» What the exercise asks: Return the line that contains "L17D near target" plus every line after it to the end of the entries below, exactly as given, and stop there.

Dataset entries
━━━━━━━━

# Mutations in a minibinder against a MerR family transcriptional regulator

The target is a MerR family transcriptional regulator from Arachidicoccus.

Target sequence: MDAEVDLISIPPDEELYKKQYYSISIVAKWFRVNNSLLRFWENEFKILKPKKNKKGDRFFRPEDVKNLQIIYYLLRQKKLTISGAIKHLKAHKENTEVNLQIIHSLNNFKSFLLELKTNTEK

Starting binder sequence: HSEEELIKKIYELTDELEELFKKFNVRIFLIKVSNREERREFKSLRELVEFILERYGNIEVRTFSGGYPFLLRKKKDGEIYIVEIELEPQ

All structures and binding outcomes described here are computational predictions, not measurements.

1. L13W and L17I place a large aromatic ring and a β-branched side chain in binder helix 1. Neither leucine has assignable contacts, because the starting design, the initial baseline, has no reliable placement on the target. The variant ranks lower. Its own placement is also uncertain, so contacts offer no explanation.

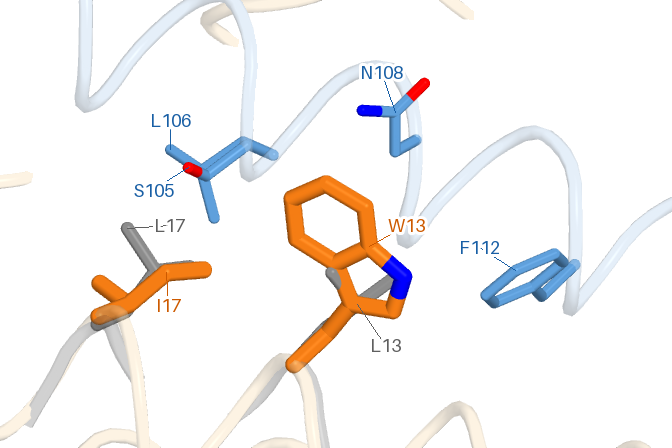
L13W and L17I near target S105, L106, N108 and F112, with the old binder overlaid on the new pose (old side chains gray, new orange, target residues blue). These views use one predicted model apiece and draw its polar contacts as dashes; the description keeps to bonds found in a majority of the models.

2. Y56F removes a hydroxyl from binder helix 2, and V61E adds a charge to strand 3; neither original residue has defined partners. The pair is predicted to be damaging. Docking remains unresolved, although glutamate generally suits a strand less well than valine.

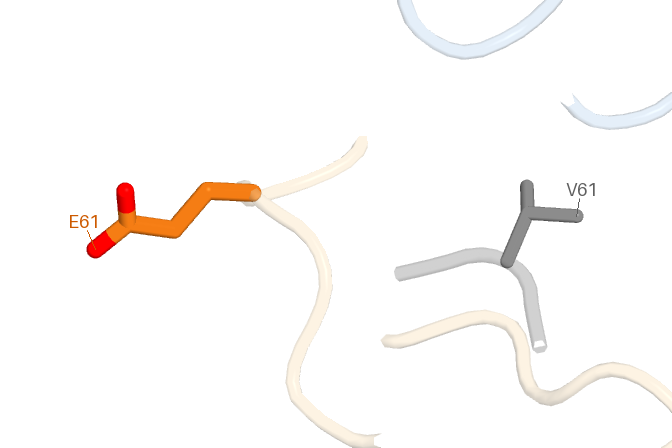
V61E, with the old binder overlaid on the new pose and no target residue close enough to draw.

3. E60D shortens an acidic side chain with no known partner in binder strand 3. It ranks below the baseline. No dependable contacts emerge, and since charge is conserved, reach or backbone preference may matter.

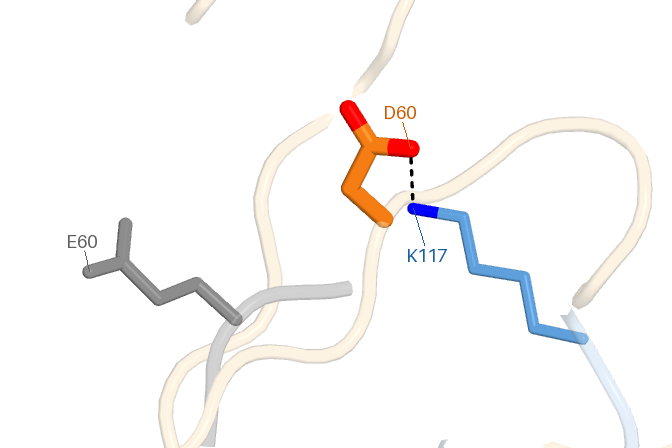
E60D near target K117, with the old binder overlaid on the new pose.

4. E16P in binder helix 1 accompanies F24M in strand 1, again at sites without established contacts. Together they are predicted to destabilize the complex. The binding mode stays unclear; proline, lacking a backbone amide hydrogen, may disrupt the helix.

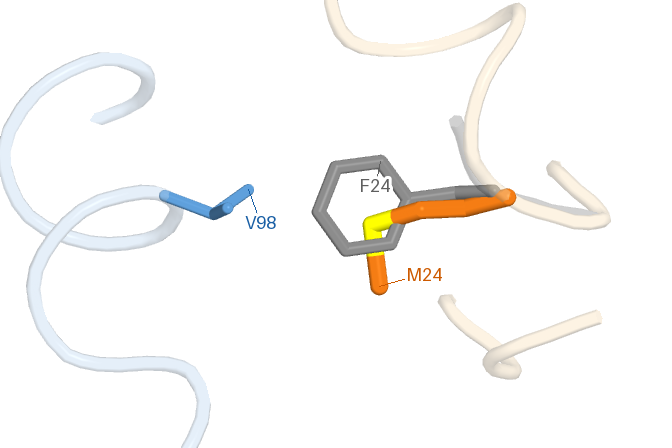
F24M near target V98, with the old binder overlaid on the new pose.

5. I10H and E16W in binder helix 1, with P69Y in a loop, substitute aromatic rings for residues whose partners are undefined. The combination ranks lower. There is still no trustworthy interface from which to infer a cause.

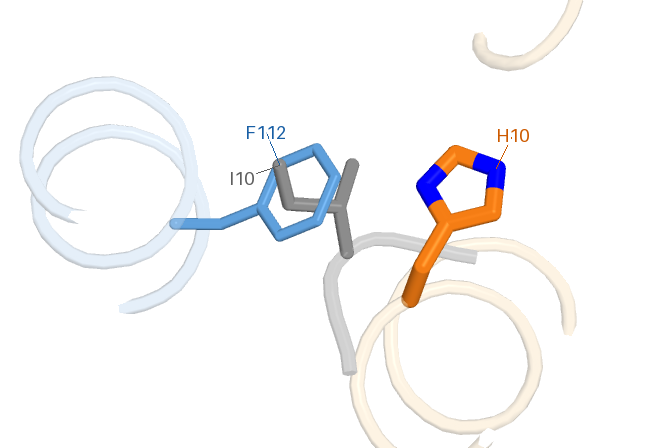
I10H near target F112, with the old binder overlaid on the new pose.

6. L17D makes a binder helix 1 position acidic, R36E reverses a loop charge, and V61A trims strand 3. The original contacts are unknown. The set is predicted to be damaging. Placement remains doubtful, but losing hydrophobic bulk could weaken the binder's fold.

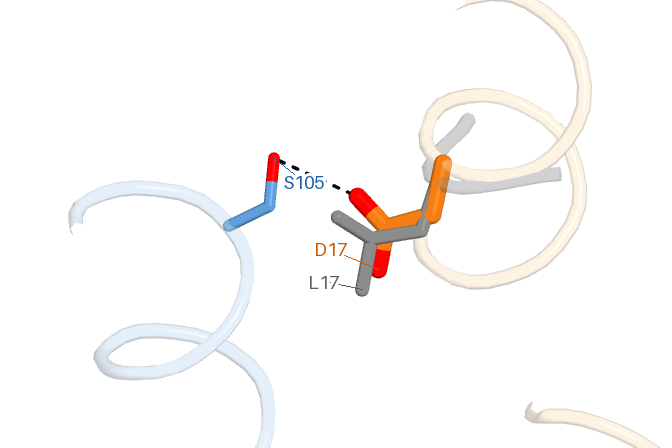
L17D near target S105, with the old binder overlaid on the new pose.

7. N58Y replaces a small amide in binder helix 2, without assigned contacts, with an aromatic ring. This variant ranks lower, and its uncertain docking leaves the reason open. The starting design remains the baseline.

━━━━━━━━

» Written reply:
L17D near target S105, with the old binder overlaid on the new pose.

7. N58Y replaces a small amide in binder helix 2, without assigned contacts, with an aromatic ring. This variant ranks lower, and its uncertain docking leaves the reason open. The starting design remains the baseline.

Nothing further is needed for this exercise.